Each exception must meet strict documentation and substantiation requirements. If you’re unsure whether you qualify for an exception, consulting a Chartered Professional Accountant is highly advisable.

What Activities Can Be Caught by the Flipped Property Rule?

The rule applies to a wide range of scenarios, impacting both individuals and corporate entities:

Corporate Transactions

  1. Amalgamations: If two corporations amalgamate and one holds a residential property for less than 365 days, the transaction is deemed a taxable disposition—taxed as business income, not a capital gain.
  2. Corporate Wind-ups: When a parent corporation receives residential property from a subsidiary held for less than 365 days and the subsidiary is wound up, this too is taxed as business income.
  3. Section 85 Rollovers: Transfers of residential property to a related corporation under section 85 of the Tax Act for properties held less than 365 days are also caught. The same applies to individual-to-corporation transfers.
  4. Estate Freezes: Estate freezes involving real property require a careful analysis to determine if the flipped property rule is triggered, especially if the property was acquired less than 365 days before the transaction.

Note: In all these examples, the 365-day clock resets with each new transfer.

For further guidance on advanced tax planning, explore our Tax and Estate Planning services.

Technical Insights: How the CRA Determines Intent

While the flipped property rule applies to properties held for less than 365 days, it’s essential to recognize that CRA may still deem a disposition to be business income even if you held the property longer, based on the facts and circumstances. Factors include frequency of transactions, renovations, financing arrangements, and your stated intentions.

Strategic Guidance and Professional Advice

Navigating these complex rules requires precision and expertise. The line between capital gains and business income can be razor-thin and fact-dependent. For any real property transaction—especially those involving corporate structures or family trusts—consult a Chartered Accountant for tailored advice. At Kreston GTA, our experienced team of tax advisors and CPAs are ready to help you achieve full compliance and optimize your tax position.

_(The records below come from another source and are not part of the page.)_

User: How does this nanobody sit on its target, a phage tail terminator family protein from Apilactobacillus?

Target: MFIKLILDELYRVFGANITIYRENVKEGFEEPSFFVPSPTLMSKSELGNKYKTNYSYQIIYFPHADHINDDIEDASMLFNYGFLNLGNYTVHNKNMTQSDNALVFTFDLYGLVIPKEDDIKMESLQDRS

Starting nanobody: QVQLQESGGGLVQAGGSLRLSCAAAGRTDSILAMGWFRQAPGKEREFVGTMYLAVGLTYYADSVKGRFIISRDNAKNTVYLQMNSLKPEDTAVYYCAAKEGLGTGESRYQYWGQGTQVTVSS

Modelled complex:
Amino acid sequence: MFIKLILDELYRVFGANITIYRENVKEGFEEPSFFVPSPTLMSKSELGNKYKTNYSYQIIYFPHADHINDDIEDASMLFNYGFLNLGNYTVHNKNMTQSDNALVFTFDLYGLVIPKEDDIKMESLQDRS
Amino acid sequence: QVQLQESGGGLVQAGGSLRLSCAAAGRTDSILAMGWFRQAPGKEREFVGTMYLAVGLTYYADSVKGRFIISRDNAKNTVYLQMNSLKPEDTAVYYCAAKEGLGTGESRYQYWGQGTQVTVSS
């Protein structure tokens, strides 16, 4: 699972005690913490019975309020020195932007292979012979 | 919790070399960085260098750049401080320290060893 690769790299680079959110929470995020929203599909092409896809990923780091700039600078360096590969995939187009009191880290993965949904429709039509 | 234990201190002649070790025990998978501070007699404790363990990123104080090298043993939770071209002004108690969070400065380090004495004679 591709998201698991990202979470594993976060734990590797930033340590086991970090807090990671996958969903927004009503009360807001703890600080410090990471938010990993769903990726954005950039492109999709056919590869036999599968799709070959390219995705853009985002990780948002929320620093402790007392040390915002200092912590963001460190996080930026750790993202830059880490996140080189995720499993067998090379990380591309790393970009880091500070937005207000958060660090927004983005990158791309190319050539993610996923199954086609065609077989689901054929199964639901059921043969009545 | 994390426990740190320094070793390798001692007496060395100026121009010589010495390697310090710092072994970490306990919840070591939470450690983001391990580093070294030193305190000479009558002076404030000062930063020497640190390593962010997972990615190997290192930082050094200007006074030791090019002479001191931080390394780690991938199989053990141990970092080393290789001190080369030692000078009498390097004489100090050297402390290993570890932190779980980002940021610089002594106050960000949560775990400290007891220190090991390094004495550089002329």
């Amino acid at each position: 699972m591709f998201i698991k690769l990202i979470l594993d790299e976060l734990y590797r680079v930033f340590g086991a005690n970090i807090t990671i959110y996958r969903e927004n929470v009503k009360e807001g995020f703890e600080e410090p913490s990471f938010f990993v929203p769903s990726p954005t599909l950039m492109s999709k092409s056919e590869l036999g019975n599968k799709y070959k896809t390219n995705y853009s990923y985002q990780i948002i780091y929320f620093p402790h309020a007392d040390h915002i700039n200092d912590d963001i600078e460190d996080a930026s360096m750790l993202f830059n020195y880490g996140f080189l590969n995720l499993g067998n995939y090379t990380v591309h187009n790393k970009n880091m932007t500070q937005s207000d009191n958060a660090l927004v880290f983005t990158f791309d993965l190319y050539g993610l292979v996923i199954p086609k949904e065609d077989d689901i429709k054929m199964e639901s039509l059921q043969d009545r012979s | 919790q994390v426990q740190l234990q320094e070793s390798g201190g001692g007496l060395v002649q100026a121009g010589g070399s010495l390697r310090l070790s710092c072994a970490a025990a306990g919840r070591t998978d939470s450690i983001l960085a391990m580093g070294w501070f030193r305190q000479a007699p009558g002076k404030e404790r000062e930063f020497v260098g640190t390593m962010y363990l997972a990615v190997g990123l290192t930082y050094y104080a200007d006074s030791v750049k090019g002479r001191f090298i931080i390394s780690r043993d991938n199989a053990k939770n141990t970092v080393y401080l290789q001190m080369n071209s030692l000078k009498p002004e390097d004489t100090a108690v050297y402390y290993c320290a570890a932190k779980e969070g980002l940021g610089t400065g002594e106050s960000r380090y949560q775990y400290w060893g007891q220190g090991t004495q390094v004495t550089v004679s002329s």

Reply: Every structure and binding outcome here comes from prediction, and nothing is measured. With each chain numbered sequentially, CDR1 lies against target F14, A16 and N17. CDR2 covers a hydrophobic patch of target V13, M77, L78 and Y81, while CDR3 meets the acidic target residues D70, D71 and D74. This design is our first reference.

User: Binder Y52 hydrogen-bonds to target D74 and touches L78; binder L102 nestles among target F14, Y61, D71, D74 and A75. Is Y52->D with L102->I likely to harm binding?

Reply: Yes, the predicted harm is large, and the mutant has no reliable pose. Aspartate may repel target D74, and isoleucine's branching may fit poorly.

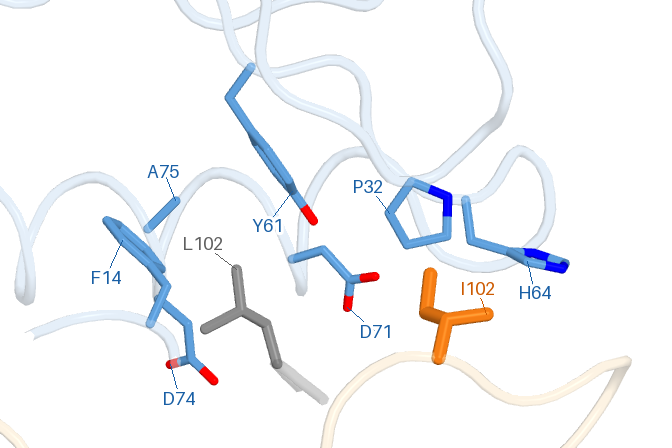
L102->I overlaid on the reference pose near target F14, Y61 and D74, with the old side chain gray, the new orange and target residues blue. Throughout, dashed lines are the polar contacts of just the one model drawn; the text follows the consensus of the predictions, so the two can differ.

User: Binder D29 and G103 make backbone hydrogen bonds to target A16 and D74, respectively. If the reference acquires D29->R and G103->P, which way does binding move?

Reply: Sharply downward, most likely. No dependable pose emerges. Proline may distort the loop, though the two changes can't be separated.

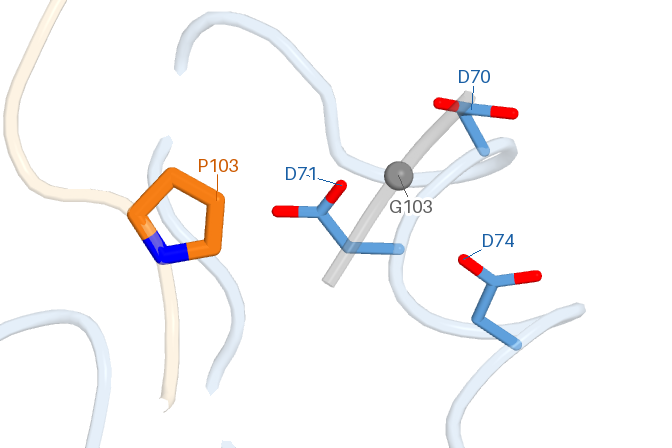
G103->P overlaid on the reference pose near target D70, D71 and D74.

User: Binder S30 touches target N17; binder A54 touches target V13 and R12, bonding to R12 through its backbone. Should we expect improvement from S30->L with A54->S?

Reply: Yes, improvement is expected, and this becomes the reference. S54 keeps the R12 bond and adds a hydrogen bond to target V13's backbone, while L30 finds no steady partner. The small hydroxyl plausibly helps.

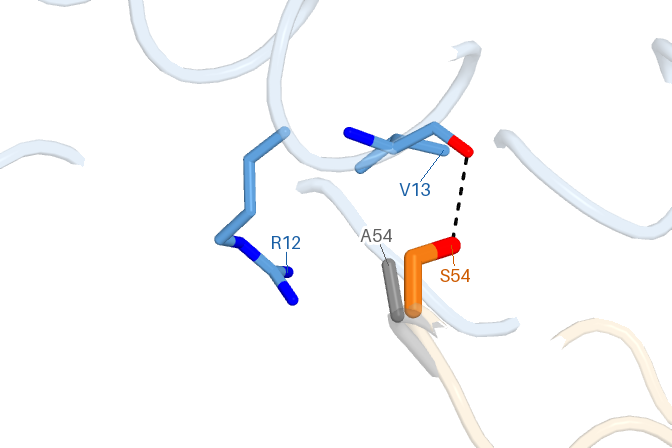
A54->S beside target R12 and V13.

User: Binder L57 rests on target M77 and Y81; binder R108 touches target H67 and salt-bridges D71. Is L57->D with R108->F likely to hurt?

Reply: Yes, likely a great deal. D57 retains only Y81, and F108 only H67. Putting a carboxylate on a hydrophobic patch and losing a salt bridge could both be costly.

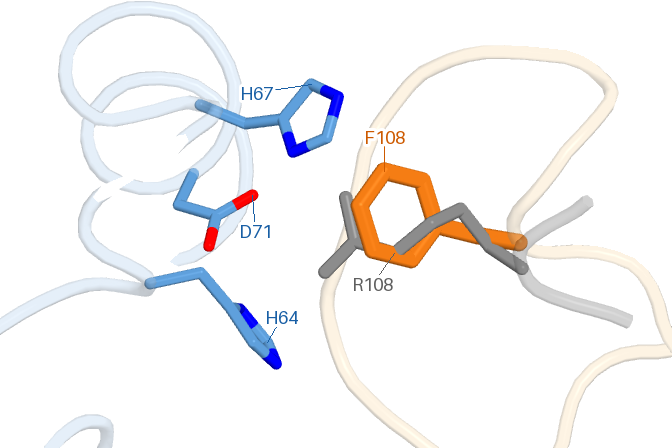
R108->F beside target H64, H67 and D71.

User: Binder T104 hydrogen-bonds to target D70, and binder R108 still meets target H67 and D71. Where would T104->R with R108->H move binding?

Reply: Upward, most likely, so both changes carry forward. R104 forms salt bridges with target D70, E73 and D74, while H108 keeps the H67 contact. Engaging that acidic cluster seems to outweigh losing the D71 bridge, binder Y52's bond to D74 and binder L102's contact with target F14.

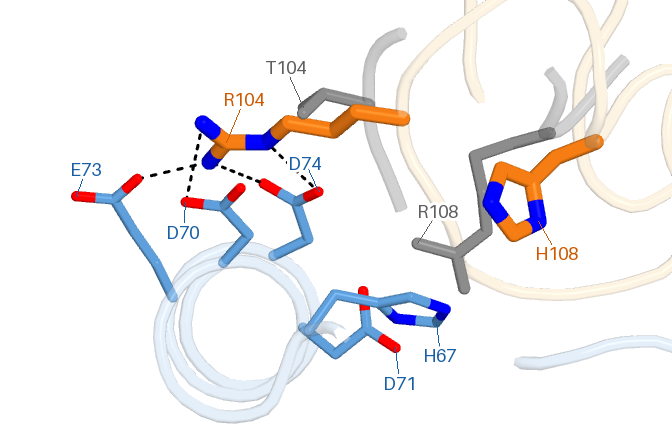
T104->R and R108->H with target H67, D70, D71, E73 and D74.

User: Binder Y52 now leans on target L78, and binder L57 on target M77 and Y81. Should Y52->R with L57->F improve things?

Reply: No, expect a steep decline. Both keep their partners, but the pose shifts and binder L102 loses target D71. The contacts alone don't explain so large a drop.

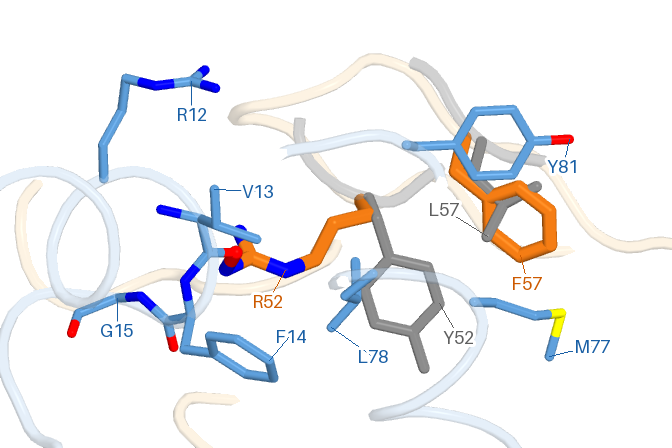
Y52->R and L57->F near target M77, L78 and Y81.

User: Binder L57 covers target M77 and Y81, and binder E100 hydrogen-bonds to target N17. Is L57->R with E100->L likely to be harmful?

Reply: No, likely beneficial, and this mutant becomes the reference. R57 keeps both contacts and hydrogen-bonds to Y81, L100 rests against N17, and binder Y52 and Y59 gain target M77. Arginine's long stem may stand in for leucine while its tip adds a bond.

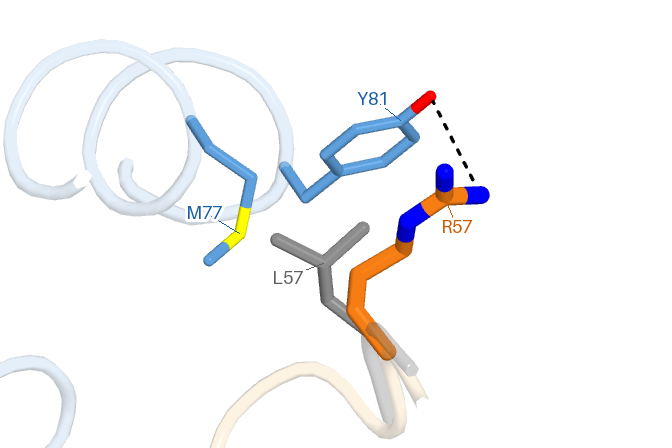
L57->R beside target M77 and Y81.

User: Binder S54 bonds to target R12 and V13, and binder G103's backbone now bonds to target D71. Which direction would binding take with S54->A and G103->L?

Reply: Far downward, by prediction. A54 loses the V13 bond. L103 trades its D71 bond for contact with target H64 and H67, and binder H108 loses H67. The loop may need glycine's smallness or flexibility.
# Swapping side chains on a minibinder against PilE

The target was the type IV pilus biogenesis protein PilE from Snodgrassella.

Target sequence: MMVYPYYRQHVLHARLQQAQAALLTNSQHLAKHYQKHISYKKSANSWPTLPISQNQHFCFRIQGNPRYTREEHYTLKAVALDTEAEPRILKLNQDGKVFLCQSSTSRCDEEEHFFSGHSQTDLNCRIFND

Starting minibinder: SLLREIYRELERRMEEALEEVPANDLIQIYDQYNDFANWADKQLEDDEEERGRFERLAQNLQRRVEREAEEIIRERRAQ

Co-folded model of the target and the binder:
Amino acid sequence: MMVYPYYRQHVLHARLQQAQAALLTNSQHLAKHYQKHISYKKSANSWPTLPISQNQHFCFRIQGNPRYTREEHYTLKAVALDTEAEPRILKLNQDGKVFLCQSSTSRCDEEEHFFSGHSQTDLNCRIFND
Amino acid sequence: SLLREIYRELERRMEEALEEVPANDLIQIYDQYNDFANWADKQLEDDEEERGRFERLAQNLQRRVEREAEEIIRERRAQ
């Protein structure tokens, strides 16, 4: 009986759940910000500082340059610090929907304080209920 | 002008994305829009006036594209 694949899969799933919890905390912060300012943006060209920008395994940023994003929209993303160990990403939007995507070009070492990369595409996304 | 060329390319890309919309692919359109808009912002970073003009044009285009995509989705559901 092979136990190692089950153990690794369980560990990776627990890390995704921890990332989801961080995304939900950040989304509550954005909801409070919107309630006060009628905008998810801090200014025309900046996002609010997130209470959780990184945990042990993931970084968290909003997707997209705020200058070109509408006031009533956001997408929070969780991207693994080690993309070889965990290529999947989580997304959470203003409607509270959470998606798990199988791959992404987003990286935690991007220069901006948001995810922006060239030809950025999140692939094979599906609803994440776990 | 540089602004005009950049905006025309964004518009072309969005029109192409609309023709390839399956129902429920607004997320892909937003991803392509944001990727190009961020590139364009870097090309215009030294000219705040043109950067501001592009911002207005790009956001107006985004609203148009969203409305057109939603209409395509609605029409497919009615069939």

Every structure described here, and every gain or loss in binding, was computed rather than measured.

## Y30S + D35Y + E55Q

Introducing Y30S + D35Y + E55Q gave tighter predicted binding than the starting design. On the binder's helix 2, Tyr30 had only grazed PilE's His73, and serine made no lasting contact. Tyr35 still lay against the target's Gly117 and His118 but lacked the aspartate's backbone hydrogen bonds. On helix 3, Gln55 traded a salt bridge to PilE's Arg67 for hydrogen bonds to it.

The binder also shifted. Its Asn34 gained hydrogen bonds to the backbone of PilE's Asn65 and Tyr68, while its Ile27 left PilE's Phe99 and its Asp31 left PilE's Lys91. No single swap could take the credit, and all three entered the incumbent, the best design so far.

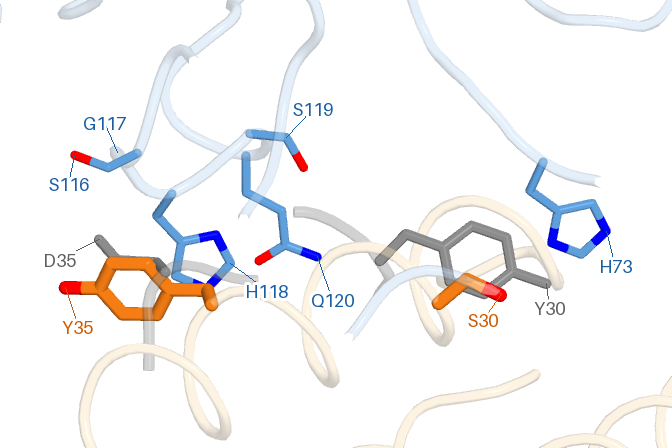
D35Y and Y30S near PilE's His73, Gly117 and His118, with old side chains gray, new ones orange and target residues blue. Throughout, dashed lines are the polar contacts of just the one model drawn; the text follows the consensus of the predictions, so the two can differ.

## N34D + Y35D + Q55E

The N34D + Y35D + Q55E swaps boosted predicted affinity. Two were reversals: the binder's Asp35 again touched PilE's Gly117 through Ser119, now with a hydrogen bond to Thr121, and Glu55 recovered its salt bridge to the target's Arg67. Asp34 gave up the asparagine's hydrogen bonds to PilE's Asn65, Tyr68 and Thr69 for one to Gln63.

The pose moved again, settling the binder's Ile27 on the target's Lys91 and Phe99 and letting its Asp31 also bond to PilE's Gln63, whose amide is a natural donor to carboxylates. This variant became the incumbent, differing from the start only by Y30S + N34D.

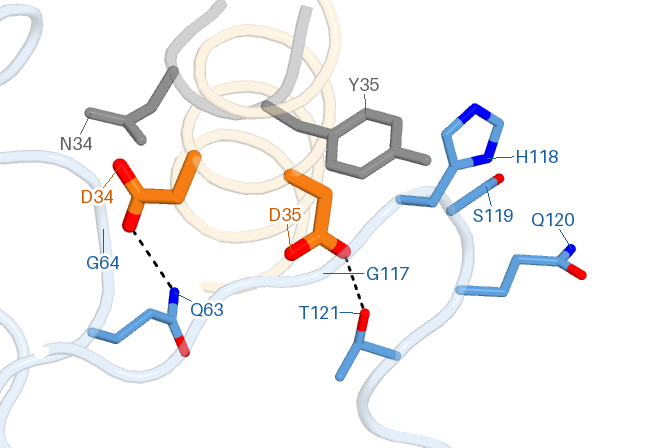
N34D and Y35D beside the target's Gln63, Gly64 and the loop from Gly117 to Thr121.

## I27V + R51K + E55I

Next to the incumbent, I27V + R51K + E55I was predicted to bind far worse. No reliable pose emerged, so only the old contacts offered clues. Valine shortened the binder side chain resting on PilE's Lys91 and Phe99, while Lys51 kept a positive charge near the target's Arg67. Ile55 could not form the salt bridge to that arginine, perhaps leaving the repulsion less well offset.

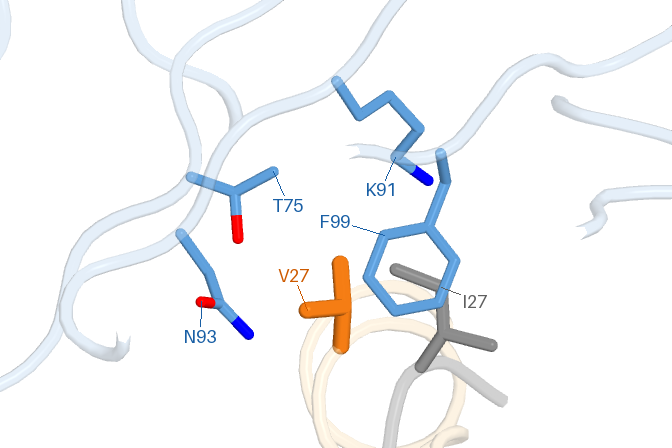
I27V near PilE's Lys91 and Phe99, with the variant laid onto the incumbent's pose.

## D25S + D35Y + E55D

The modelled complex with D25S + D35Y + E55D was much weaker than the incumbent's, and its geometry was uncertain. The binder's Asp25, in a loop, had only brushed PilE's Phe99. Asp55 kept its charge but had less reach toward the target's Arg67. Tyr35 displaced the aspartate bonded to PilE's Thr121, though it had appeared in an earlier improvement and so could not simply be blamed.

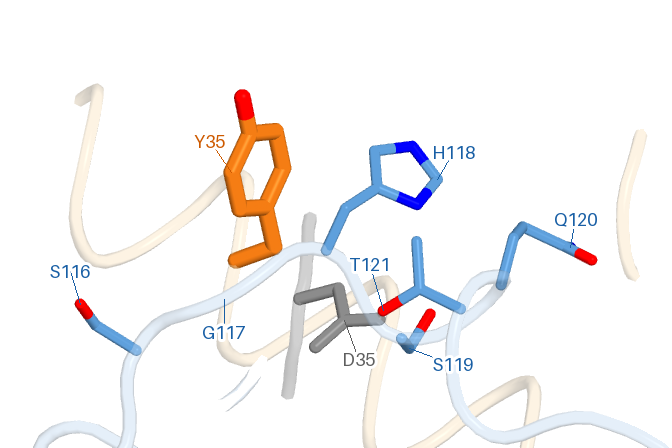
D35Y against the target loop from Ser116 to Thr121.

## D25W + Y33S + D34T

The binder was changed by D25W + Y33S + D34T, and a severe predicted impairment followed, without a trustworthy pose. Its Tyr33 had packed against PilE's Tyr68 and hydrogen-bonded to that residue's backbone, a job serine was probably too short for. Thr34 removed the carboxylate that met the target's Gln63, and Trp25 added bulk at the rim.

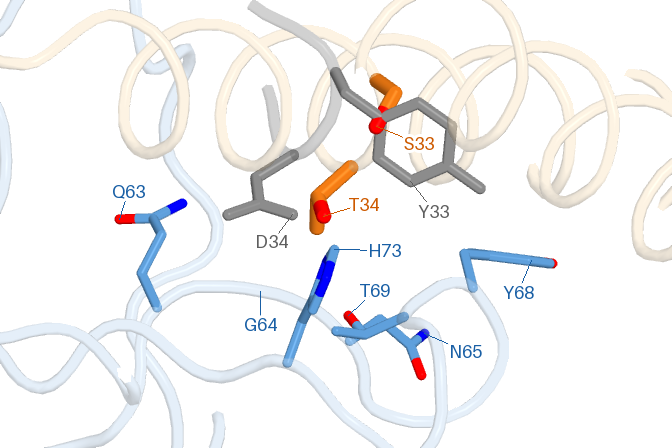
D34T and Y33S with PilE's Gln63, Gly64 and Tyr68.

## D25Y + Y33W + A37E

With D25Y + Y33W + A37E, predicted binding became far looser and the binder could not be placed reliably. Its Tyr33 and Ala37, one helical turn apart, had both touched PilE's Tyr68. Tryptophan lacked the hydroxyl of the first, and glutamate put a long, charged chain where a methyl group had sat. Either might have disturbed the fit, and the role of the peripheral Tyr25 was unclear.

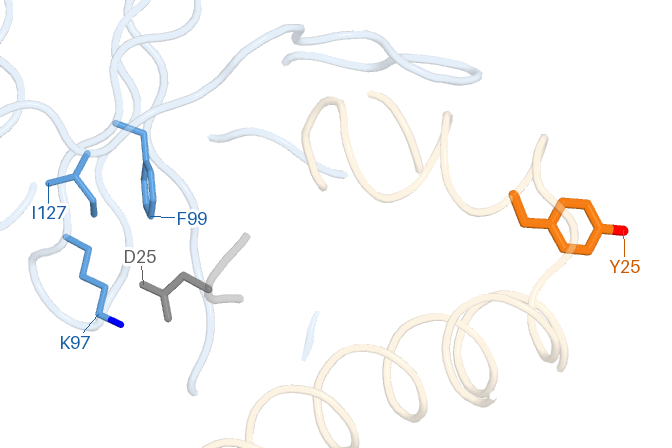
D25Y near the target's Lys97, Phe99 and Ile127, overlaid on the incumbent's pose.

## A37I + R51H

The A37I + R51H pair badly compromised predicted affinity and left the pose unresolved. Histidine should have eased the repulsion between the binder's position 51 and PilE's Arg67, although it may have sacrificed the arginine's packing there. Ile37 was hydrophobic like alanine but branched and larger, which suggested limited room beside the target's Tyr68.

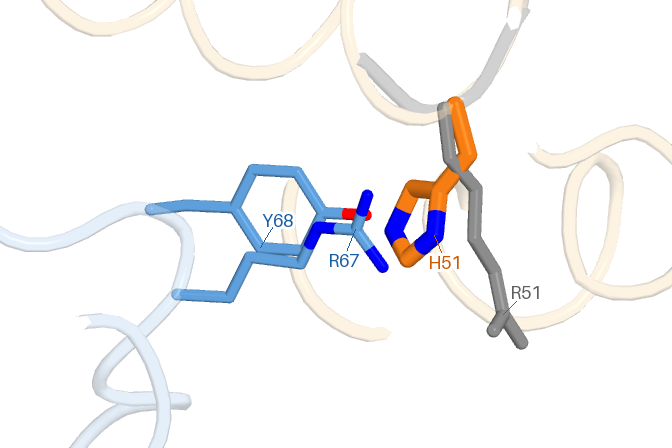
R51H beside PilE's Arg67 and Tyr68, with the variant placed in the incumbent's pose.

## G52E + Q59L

Contact us today at info@krestongta.com.

How Kreston GTA Can Help You Succeed

At Kreston GTA, we understand the pressure on financial reporting teams and real estate investors in this dynamic landscape. Whether you need help with tax planning, impairment testing, or sophisticated estate strategies, our team of audit and advisory professionals is here to support you. We offer:

  • Personal and Corporate Tax Preparation and Advice
  • Advanced Tax and Estate Planning
  • Comprehensive Real Estate Transaction Support
  • Access to a Nationwide Network of Experts

For more insights, visit our Insights & Resources section.


Frequently Asked Questions (FAQ)

1. What is the flipped property rule in Canada?
The flipped property rule treats gains on residential properties sold within 12 months of purchase as fully taxable business income, disallowing capital gains treatment and principal residence exemption except in certain cases.

2. Are there exceptions to the flipped property rule?
Yes. Exceptions include major life events like death, job relocation, marital breakdown, disability, and certain legislative-transfers, such as upon a beneficiary’s death.

3. How does the rule affect corporate property transactions?
Amalgamations, wind-ups, rollovers, and estate freezes involving properties held less than 365 days are considered business income events, with the 365-day period resetting upon each transaction.

4. Can I claim a loss on a flipped property?
No, losses on properties deemed to be flipped are denied except for allowable selling expenses.

5. Is the 365-day rule the only factor the CRA considers?
No, even after 365 days, the CRA can still classify a property sale as business income based on intent and transaction details.